J Laparoendosc Adv Surg Tech A. 2017 Apr;27(4):342-347. doi: 10.1089/lap.2016.0374. Epub 2016 Oct 28.
Although laparoscopy is becoming the standard of care for the treatment of colorectal disease, its application in case of postoperative peritonitis is still not widespread. The objective of this article is to evaluate the role of laparoscopy in the management of postoperative peritonitis after elective minimally invasive colorectal resection for malignant and benign diseases.
Between April 2010 and May 2016, 536 patients received primary minimally invasive colorectal surgery at our Department. Among this series, we carried out a retrospective study of those patients who, having developed signs of peritonitis, were treated with a laparoscopic reintervention. Patient demographics, type of complication and of the main relaparoscopic treatment, and main outcomes of reoperation were recorded.
A total of 20 patients (3.7%) underwent relaparoscopy for the management of postoperative peritonitis, of which exact causes were detected by laparoscopy in 75% as follows: anastomotic leakage (n = 8, 40%), colonic ischemia (n = 2, 10%), iatrogenic bowel tear (n = 4, 20%), and other (n = 1, 5%). The median time between operations was 3.5 days (range, 2-8). The laparoscopic reintervention was tailored case by case and ranged from lavage and drainage to redo anastomosis with ostomy fashioning. Conversion rate was 10% and overall morbidity was 50%. No cases required additional surgery and 30-day mortality was nil. Three patients (15%) were admitted to intensive care unit for 24-hour surveillance.
Our experience suggests that in experienced hands and in hemodynamically stable patients, a prompt laparoscopic reoperation appears as an accurate diagnostic tool and an effective and safe option for the treatment of postoperative peritonitis after primary colorectal minimally invasive surgery.
尽管腹腔镜检查正成为结直肠疾病治疗的标准方法,但其在术后腹膜炎病例中的应用仍不广泛。本文的目的是评估腹腔镜检查在择期微创结直肠癌切除术后恶性和良性疾病所致术后腹膜炎管理中的作用。
2010年4月至2016年5月期间,536例患者在我科接受了初次微创结直肠手术。在这一系列病例中,我们对那些出现腹膜炎体征并接受腹腔镜再次手术治疗的患者进行了回顾性研究。记录了患者的人口统计学资料、并发症类型、主要腹腔镜再次治疗方式以及再次手术的主要结果。

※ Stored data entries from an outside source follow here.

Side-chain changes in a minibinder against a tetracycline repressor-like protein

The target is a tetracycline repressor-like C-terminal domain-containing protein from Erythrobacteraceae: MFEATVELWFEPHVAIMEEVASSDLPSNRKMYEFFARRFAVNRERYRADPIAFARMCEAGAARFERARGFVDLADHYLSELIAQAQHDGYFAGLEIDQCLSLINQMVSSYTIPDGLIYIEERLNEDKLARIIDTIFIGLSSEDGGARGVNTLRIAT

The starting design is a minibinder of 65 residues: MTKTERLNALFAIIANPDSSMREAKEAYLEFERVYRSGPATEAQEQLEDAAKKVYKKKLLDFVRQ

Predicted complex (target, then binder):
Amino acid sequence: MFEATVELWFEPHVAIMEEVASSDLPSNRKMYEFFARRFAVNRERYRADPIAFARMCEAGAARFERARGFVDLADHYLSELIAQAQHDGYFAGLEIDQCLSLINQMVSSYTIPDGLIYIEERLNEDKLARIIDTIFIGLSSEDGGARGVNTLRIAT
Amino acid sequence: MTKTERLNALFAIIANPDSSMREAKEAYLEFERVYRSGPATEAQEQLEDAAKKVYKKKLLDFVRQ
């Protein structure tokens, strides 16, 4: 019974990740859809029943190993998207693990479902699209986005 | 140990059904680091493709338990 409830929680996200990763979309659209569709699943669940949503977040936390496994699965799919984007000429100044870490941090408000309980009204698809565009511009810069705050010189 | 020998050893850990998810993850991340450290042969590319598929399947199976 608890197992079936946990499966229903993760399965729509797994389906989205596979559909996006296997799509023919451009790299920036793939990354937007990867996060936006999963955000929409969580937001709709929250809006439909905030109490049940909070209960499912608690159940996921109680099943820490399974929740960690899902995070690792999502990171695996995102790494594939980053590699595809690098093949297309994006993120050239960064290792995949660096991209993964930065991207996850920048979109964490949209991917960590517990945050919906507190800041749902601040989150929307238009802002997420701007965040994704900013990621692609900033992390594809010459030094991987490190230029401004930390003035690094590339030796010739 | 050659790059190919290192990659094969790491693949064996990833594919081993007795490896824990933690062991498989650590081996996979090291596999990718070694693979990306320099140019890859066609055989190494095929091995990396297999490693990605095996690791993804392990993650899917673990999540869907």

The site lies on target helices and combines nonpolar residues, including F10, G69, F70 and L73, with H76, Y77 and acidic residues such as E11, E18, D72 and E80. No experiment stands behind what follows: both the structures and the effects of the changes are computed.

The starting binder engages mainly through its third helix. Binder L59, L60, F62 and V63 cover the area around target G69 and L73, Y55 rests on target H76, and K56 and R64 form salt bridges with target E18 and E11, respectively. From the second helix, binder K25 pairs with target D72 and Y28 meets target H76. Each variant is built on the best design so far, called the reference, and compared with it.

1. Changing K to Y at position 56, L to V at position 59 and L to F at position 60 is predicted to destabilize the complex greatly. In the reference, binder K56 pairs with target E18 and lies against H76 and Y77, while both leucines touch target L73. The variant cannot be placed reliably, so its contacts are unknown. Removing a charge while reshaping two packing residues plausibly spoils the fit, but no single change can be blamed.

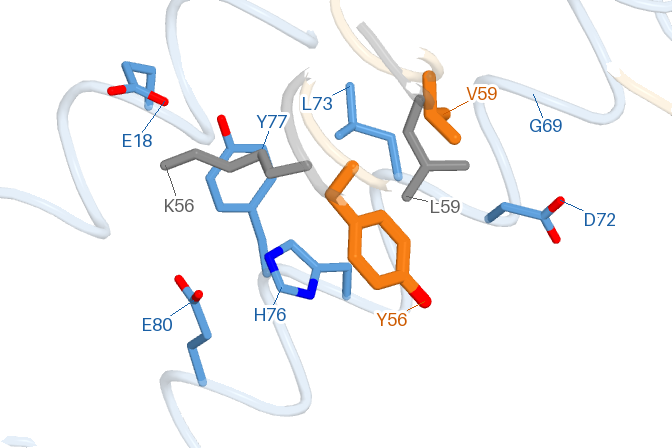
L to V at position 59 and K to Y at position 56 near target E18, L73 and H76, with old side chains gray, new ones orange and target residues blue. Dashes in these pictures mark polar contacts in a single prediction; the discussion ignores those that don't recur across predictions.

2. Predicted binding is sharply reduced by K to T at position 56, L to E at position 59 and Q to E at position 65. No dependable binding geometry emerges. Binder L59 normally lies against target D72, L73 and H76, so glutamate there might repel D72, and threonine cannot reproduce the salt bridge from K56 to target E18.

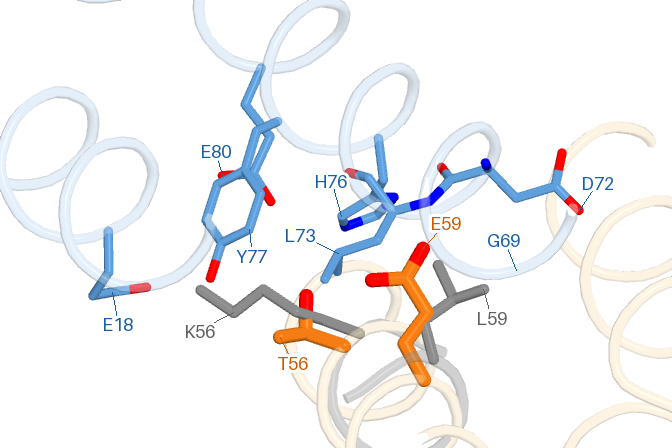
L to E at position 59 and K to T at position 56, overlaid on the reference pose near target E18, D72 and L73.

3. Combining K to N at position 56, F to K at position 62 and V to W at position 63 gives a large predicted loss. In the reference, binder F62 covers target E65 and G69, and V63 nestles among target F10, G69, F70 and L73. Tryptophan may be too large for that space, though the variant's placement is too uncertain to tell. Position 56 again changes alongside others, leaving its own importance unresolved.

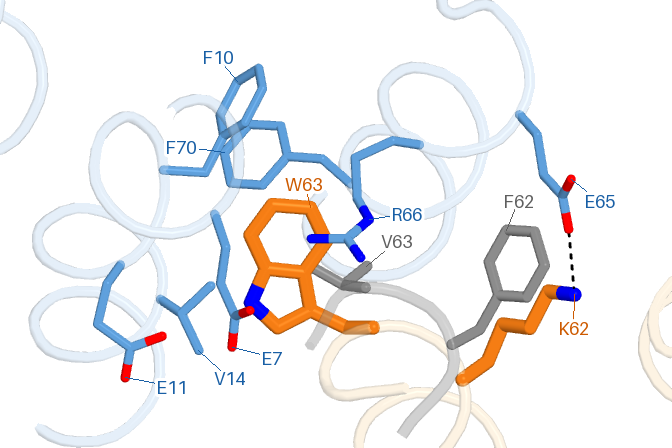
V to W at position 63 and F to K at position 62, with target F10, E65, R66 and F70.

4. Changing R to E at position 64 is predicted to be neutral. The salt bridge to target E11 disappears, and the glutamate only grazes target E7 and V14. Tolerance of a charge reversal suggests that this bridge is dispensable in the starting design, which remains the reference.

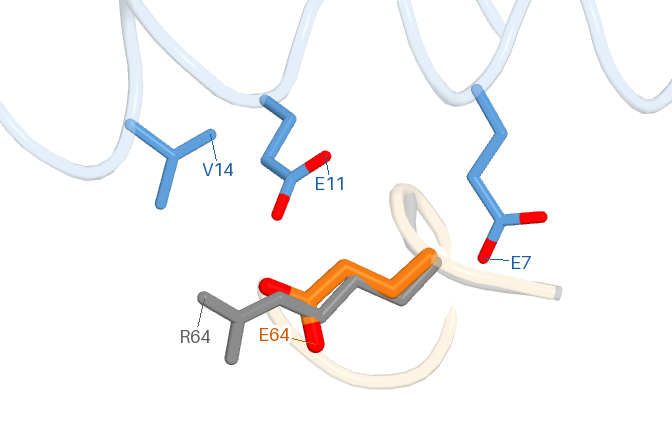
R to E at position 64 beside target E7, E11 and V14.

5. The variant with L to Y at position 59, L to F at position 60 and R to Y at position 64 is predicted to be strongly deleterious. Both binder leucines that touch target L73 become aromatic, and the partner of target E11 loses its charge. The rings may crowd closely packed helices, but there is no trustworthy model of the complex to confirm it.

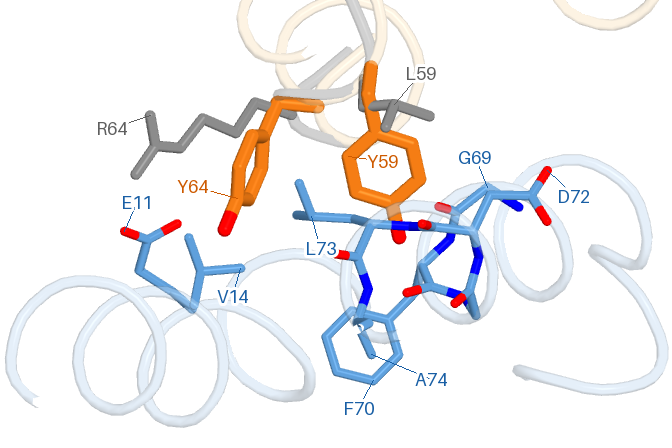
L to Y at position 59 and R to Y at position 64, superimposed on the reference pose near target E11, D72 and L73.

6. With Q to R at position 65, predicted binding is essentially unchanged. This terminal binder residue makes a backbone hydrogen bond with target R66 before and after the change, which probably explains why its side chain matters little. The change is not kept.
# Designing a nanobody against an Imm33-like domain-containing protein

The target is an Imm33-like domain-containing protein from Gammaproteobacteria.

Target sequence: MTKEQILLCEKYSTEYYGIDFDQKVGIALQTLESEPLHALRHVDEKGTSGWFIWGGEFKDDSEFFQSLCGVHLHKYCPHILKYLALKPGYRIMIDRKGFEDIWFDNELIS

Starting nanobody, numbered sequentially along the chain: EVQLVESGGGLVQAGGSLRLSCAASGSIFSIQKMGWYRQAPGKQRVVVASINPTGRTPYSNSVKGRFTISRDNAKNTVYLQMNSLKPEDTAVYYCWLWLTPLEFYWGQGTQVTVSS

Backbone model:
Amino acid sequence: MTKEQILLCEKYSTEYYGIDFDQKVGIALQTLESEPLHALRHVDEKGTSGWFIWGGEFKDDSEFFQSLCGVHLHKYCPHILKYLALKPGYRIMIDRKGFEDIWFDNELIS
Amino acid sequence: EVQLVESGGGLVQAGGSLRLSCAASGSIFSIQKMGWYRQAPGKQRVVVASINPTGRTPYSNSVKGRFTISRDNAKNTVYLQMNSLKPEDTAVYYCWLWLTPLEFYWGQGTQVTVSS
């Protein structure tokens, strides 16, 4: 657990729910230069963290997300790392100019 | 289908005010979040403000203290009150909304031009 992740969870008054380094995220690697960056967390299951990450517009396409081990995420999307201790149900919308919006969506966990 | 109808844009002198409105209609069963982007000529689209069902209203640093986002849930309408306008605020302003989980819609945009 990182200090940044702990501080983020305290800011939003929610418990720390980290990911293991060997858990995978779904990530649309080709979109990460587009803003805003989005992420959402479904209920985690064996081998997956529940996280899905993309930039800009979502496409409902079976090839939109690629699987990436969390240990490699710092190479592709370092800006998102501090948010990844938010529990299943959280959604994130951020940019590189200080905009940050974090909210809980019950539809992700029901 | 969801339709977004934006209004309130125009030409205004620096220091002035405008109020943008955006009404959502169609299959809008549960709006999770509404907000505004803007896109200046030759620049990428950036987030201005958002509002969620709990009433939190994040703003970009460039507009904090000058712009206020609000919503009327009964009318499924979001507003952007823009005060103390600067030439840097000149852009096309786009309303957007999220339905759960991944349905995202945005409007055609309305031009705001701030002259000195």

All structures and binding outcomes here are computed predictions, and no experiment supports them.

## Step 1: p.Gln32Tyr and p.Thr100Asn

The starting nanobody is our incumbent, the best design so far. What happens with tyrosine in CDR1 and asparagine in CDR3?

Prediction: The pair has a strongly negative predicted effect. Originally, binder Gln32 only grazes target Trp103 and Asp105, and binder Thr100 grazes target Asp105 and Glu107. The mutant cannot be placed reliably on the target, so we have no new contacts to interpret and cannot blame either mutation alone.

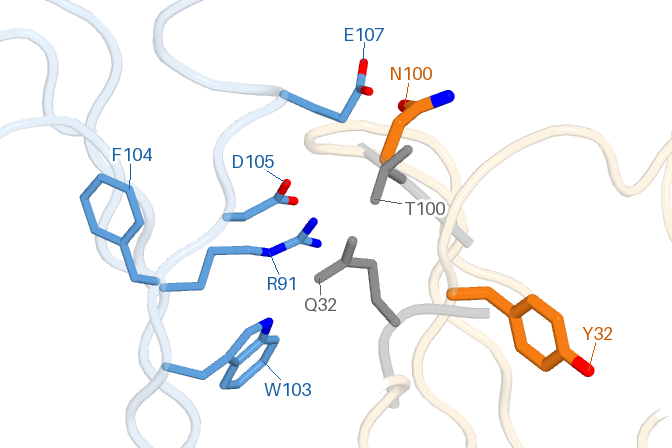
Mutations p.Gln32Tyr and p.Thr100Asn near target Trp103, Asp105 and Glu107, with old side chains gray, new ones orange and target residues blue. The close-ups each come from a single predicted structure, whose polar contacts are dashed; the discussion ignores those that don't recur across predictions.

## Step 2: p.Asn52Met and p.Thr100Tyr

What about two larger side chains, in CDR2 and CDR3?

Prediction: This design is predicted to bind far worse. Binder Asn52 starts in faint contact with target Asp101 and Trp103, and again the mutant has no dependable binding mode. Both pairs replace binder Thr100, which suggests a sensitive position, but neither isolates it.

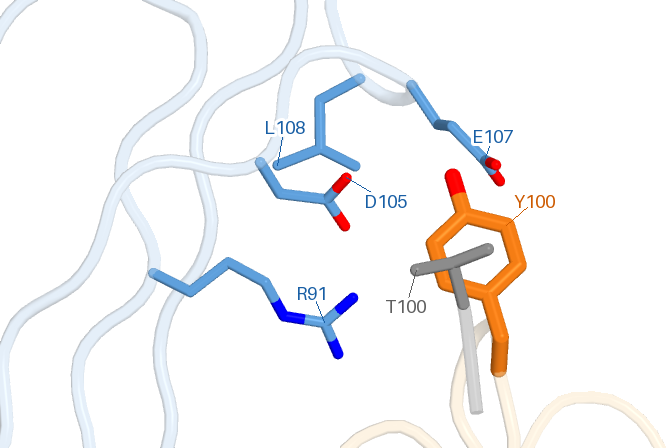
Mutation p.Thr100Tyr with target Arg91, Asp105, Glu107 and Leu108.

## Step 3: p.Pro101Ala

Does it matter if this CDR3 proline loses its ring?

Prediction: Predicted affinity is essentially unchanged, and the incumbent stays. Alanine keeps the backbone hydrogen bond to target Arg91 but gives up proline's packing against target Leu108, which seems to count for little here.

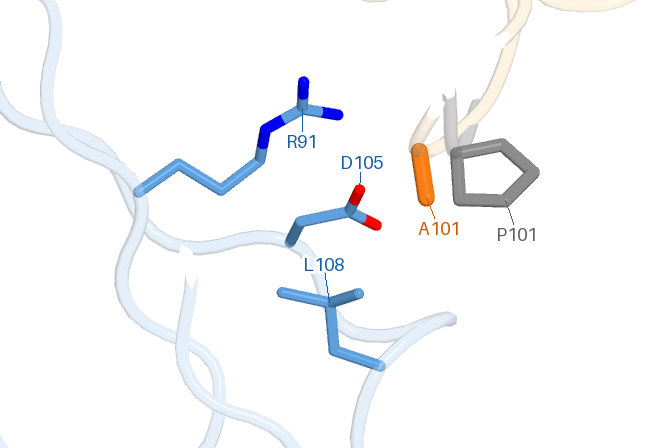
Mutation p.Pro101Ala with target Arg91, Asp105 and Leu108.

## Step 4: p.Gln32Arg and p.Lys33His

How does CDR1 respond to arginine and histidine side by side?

共有20例患者(3.7%)因术后腹膜炎接受了腹腔镜再次手术,其中75%通过腹腔镜检查明确了确切病因,具体如下:吻合口漏(n = 8,40%)、结肠缺血(n = 2,10%)、医源性肠破裂(n = 4,20%)以及其他(n = 1,5%)。两次手术之间的中位时间为3.5天(范围为2 - 8天)。腹腔镜再次手术根据具体病例进行调整,范围从冲洗引流到带造口重建的再次吻合。中转开腹率为10%,总体发病率为50%。无病例需要额外手术,30天死亡率为零。3例患者(15%)入住重症监护病房进行24小时监测。
我们的经验表明,对于有经验的医生以及血流动力学稳定的患者,及时进行腹腔镜再次手术是一种准确的诊断工具,也是原发性结直肠微创手术后治疗术后腹膜炎的有效且安全的选择。